Nach WM-Silber richtet Martina Strutz den Blick nach vorn

Von Burkhard Ehlers

Für den Leichtathletik-Verband Mecklenburg-Vorpommern gratulierte Präsident Jürgen Flehr (rechts) der "silbernen" Martina Strutz und deren Trainer Jürgen Schuldt.

14 Tage nach dem WM-Silber von Daegu steht für Martina Strutz der wohlverdiente Feier-Marathon an. Am Montagabend bereitete die Schweriner Trainingsgruppe der Stabhochspringerin im "Alten Schlachthof" einen herzlichen Empfang, am Mittwoch gibt's eine große Sause in Hagenow, und am Freitag wird noch einmal ganz privat im Freundeskreis angestoßen.

Bei allem Jubel nach dem Überraschungs-Coup in Südkorea denkt Martina Strutz jedoch schon weiter. "Ich habe den 4,80-Meter-Sprung von Daegu inzwischen mehrfach gesehen ‒ der war sehr, sehr gut. Ich weiß, dass ich noch mehr rausholen kann", erzählt die 29-Jährige.
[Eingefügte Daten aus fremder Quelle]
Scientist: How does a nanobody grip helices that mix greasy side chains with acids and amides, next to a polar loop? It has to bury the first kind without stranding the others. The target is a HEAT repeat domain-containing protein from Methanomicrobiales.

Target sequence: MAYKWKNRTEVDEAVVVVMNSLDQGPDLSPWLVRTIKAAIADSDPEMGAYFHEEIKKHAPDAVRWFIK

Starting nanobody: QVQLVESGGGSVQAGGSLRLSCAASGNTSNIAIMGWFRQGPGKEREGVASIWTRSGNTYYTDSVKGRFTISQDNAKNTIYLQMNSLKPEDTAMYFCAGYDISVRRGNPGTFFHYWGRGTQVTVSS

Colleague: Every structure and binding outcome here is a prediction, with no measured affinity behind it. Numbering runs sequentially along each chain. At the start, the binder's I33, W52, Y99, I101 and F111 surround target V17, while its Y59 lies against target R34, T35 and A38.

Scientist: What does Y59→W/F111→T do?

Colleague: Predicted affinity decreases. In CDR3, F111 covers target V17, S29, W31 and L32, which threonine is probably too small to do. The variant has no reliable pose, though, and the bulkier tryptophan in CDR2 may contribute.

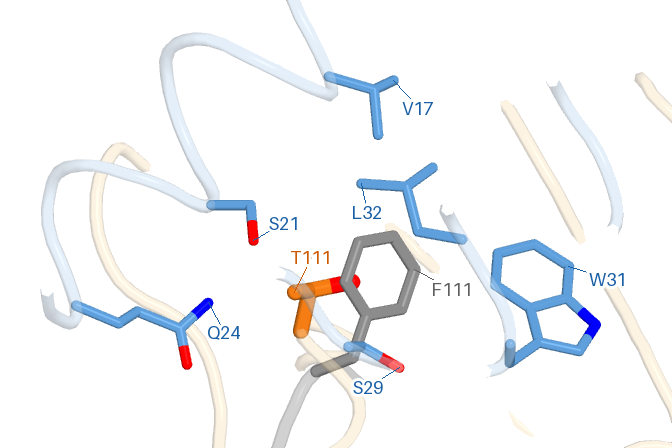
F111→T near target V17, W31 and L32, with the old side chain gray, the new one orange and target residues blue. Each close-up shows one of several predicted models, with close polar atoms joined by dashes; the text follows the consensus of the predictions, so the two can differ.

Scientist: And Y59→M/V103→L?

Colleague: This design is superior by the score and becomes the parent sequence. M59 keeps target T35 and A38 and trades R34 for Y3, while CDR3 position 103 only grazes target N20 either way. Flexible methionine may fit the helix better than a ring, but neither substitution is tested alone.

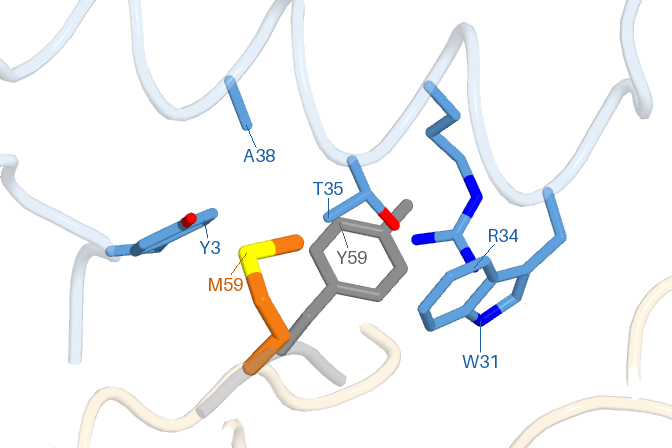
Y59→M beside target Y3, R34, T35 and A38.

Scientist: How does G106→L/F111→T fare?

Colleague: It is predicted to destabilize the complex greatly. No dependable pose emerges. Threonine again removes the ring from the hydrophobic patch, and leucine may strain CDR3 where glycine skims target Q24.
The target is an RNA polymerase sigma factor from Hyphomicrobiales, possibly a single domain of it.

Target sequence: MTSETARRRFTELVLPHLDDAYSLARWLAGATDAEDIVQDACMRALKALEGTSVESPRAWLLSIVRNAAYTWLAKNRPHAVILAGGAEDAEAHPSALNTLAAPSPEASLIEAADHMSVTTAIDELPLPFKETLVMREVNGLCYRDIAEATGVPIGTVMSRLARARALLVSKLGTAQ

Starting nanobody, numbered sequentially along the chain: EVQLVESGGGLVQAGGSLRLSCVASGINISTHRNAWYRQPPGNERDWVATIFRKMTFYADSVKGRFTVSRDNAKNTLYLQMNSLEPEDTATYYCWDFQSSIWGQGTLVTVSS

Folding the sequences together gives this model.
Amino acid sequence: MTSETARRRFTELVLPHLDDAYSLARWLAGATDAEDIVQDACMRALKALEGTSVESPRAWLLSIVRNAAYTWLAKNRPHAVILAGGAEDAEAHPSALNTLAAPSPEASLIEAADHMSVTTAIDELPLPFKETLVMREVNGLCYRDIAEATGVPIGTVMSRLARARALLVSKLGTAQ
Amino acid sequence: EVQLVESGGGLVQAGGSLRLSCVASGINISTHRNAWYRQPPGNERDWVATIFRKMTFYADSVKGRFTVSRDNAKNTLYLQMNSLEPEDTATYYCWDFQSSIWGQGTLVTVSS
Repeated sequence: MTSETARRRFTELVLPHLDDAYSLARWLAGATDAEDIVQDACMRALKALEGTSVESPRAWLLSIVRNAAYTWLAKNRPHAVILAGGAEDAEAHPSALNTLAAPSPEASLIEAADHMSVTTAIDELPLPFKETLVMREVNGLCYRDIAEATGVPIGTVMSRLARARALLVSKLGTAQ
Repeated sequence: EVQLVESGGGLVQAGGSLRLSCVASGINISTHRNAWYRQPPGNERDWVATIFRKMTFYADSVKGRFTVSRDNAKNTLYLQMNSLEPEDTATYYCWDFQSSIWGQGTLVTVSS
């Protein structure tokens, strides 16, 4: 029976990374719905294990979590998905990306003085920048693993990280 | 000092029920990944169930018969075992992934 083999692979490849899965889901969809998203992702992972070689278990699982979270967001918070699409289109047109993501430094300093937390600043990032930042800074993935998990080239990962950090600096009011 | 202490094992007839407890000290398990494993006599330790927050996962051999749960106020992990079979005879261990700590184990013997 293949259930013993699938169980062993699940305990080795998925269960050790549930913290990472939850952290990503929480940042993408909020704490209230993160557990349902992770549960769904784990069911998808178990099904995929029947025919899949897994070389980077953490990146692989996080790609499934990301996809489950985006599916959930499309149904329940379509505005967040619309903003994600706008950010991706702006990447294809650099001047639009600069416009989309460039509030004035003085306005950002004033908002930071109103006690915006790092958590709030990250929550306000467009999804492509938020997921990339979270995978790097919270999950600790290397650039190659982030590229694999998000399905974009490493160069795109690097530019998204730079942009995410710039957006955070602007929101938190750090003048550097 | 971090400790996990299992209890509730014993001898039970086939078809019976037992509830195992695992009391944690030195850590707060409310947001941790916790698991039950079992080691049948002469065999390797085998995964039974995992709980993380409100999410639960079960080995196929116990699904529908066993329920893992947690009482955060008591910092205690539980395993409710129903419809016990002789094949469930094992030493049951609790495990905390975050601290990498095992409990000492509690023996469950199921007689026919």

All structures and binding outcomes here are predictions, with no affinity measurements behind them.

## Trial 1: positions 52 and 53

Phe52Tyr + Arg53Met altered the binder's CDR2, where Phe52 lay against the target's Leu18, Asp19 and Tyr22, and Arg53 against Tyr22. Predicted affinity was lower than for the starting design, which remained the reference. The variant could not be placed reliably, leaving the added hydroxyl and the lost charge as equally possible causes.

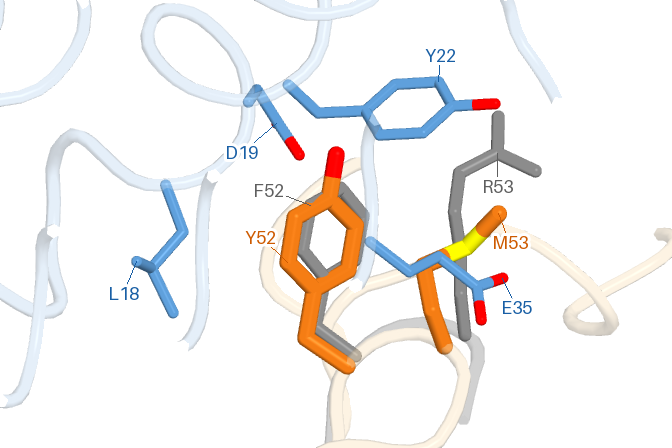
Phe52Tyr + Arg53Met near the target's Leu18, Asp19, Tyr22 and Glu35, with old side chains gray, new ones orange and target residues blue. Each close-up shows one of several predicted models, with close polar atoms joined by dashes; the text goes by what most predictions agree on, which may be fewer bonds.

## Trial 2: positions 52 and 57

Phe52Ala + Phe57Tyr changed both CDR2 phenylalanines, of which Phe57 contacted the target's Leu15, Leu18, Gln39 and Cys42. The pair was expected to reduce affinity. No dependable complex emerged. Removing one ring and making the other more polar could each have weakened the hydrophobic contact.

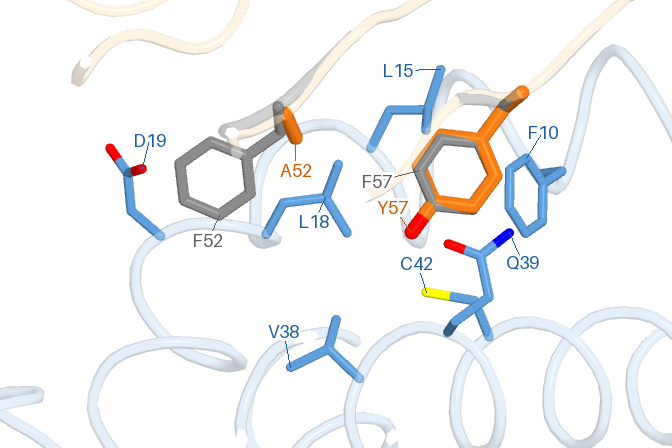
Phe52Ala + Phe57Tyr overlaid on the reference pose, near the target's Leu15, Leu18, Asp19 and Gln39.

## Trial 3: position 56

Immerhin stehen im kommenden Jahr Deutsche und Europameisterschaften, vor allem aber die Olympischen Spiele in London an. Da wollen Martina Strutz und ihr Trainer Thomas Schuldt nichts dem Zufall überlassen.

Vor zwei Jahren hatte "Strutzi" ‒ damals Schützling von Andreas Rändler ‒ bei Schuldt angefragt, ob er sich eine erneute Zusammenarbeit (Martina trainierte schon im Schüleralter bei Schuldt) vorstellen könne. Der Coach konnte, machte aber klare Vorgaben, unter anderem in Sachen Gewicht. Heute gerät die eigentlich recht sachliche Martina Strutz regelrecht ins Schwärmen, wenn es um ihren Trainer geht: "Er hat einen Riesenanteil an meiner Entwicklung. Vor allem aber hat er mich aufgefangen, als ich im vergangenen Jahr lange verletzt war." Da hatte ein Ermüdungsbruch des Schienbeins für eine Zwangspause gesorgt.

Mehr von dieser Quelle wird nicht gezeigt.